Project costs would have worked out to about $550,000 per unit, or about double what the city typically sees as a cost for affordable housing, said Andrea Brennan, the city’s director of housing policy and development. The higher-than-average cost of the Dominium project prompted the city to ask Dominium for a 30-year period of affordability to offset about $50 million in federal tax-exempt bonds the developer was seeking, she said.
That period was too long for Dominium, Brennan said Tuesday. Dominium was prepared to keep the project affordable for 20 years, said Nick Andersen, a Dominium vice president.
“We felt like that is something that would work and they didn’t,” Brennan said.
Dominium also sought low-income tax credits, which would have been allocated by the city, said city spokesman Casper Hill in an email. The city evaluated the project’s qualifications for bonding and tax credits on a point system it applies to affordable projects.

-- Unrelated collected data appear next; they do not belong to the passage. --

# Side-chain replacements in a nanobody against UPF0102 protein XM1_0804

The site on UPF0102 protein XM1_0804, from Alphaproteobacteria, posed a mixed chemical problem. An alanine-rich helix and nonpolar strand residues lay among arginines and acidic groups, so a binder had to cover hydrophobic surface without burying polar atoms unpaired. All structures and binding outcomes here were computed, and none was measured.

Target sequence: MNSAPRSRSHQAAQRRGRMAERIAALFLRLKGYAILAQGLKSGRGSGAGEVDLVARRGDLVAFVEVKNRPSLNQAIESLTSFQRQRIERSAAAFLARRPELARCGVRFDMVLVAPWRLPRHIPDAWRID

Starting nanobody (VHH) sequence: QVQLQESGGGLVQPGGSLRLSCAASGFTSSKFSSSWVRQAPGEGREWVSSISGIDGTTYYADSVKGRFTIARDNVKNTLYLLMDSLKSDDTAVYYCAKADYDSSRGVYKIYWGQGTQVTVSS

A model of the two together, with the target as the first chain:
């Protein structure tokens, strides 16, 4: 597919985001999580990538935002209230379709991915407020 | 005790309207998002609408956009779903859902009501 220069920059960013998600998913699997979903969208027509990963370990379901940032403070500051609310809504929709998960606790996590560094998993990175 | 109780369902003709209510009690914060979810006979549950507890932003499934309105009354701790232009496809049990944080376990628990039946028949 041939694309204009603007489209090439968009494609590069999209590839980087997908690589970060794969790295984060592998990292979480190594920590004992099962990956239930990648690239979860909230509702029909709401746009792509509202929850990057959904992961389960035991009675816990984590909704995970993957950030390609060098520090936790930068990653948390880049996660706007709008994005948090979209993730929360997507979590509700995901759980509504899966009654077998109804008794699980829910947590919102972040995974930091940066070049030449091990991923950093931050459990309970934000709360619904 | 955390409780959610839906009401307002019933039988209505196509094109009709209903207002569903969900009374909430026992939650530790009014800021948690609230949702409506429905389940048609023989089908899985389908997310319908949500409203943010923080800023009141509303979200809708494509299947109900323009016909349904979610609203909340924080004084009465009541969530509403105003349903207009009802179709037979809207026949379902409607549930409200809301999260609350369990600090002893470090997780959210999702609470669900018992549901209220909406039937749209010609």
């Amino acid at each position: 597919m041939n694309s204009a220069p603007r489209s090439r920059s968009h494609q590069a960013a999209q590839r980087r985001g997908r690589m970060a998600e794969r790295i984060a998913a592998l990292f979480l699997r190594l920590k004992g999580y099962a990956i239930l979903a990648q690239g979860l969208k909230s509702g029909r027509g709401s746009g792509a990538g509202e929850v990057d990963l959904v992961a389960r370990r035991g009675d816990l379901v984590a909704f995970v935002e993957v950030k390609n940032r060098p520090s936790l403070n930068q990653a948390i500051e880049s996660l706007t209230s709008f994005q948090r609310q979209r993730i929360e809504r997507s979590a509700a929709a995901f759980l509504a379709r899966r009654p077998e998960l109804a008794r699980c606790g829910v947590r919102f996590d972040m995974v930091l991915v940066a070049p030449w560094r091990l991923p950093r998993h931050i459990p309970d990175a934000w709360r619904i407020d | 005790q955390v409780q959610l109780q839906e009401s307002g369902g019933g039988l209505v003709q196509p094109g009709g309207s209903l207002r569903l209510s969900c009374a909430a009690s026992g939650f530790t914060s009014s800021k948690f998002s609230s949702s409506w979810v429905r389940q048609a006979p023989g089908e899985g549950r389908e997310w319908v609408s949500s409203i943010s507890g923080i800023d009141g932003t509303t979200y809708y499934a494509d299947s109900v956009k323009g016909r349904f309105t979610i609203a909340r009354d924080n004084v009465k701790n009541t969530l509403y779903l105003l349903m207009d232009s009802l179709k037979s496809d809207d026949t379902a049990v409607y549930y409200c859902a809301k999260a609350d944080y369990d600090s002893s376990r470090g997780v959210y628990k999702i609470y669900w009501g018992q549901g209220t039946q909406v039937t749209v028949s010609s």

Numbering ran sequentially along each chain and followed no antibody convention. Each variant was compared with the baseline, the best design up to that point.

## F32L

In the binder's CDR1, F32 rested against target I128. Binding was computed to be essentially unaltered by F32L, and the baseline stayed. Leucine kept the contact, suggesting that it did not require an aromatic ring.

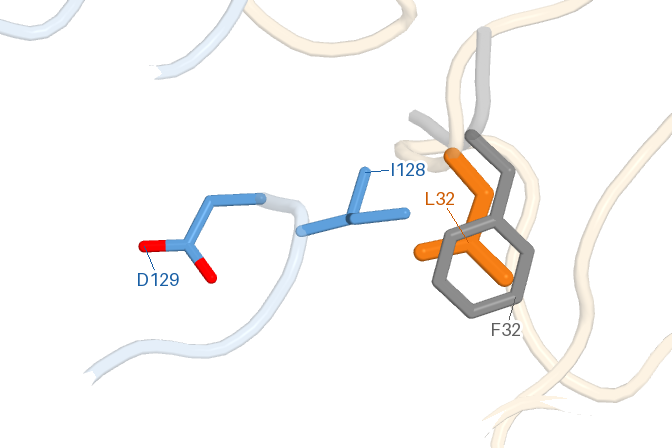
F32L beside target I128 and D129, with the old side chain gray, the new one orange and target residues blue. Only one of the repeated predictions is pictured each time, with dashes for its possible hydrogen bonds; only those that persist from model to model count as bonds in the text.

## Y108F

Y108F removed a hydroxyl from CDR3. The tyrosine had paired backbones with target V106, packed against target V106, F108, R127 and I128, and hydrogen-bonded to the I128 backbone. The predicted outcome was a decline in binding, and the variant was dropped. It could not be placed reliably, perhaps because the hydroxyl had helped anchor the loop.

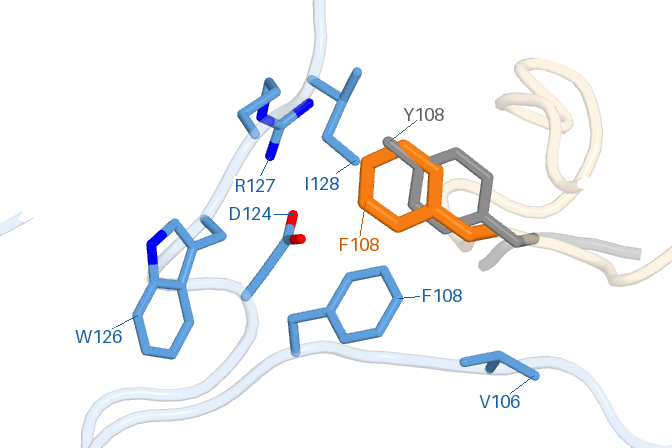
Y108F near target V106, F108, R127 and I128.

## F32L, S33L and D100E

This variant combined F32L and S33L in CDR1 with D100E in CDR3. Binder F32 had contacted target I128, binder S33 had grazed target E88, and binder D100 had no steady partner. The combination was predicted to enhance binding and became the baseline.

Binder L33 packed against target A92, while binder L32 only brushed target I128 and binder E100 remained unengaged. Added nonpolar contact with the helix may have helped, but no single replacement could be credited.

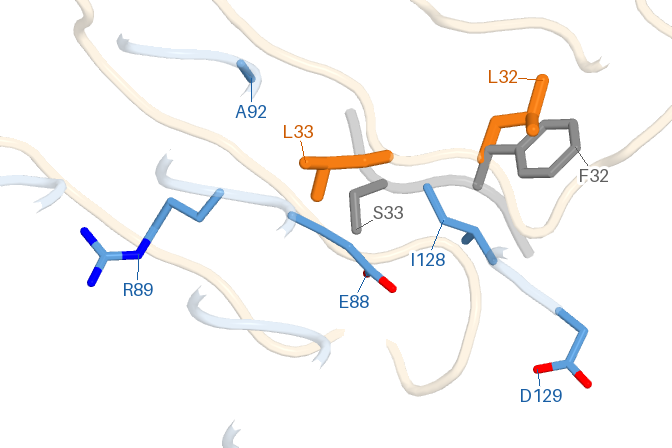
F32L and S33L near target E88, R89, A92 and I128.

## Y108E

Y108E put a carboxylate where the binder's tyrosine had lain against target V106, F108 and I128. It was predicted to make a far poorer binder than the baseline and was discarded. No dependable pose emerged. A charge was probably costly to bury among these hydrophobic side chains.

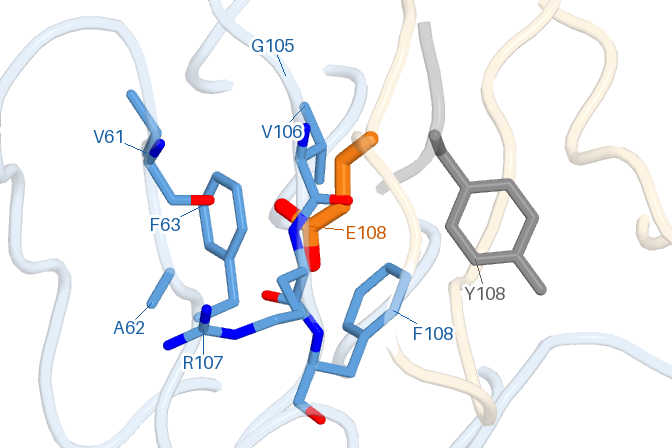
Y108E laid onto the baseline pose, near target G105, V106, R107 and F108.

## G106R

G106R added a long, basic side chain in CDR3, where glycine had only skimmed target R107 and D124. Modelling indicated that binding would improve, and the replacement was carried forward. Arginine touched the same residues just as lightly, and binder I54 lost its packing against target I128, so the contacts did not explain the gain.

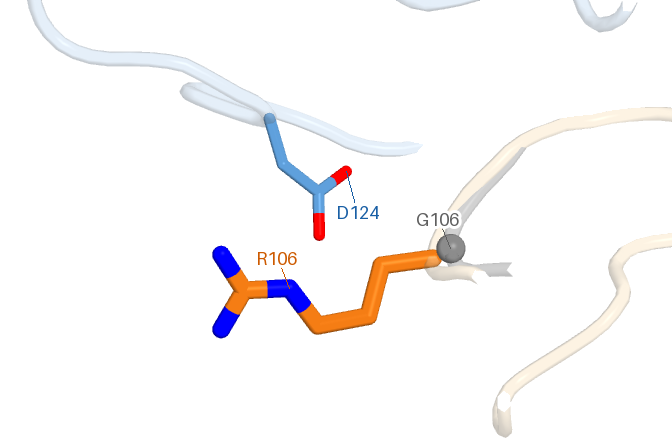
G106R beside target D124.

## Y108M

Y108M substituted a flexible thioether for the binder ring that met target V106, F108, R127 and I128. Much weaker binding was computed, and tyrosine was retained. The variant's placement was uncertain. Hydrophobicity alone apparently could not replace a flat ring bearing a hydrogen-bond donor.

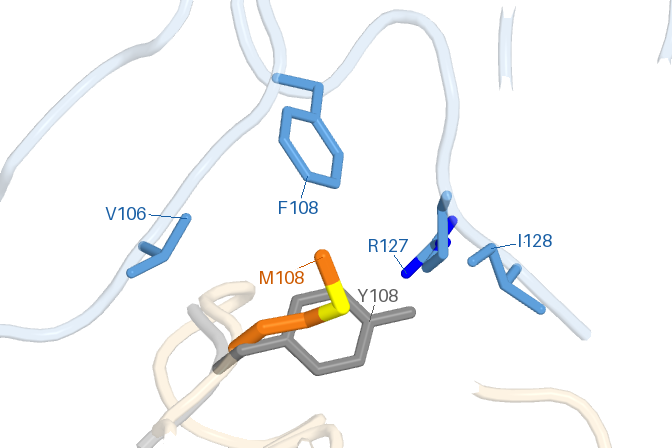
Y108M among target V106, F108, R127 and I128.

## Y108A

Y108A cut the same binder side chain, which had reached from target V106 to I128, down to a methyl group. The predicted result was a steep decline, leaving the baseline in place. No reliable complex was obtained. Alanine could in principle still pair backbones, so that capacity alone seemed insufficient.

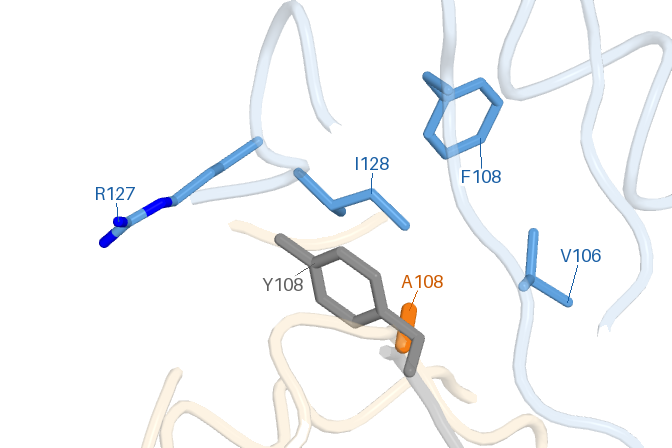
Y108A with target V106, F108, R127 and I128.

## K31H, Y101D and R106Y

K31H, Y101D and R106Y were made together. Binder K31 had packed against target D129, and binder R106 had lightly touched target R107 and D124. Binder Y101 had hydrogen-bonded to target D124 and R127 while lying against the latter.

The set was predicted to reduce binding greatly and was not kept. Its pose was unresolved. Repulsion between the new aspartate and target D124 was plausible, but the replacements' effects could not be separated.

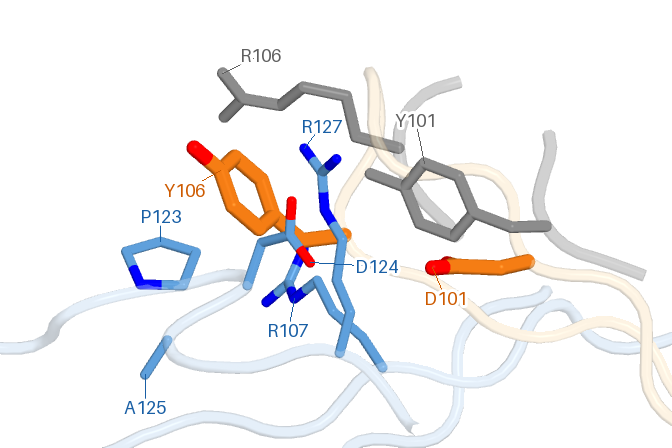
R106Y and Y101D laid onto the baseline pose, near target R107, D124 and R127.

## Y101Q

A 30-year period of affordability would have helped the project reach the minimum point total needed for the city to approve it, Brennan said.
Had the project gone forward, the property would have been considered affordable to those earning an average of 60 percent of the area median income, which is $94,300 for a family of four and $63,300 for a single person, according to the Metropolitan Council. The lowest-priced apartments would have been considered affordable to those earning 30 percent of the area median income.
Andersen said maintaining affordability for 30 years would have put the project in a “precarious position.” The company did a study of the last 15 years of area median income growth in Minneapolis and found that it had not kept up with inflation. If that trend continued, the Duffey apartments would not generate enough income to pay for renovations and repairs the complex would likely need after three decades.
Actual project costs likely would have been in line with what is average in the city, Andersen said, because historic tax credits on the century-old buildings would have offset the high price of the redevelopment. With the credits, the redevelopment cost would have been cut to about $300,000 per unit.
“The cost is very much in line with other affordable housing construction,” Andersen said Tuesday.
Hennepin County would have issued the bonds for the project, Andersen said.
The city and Dominium have worked together on other affordable housing. Dominium is building a 184-unit affordable apartment building at 1500 Nicollet Ave., which is using $29 million of the city’s affordable housing bonding capacity.
The city has had a “really good working relationship” with Dominium, Brennan said.
More affordable housing is on tap for the North Loop. The city is reviewing a 109-unit affordable project Schafer Richardson is proposing at 1000 Third St. N., Brennan said.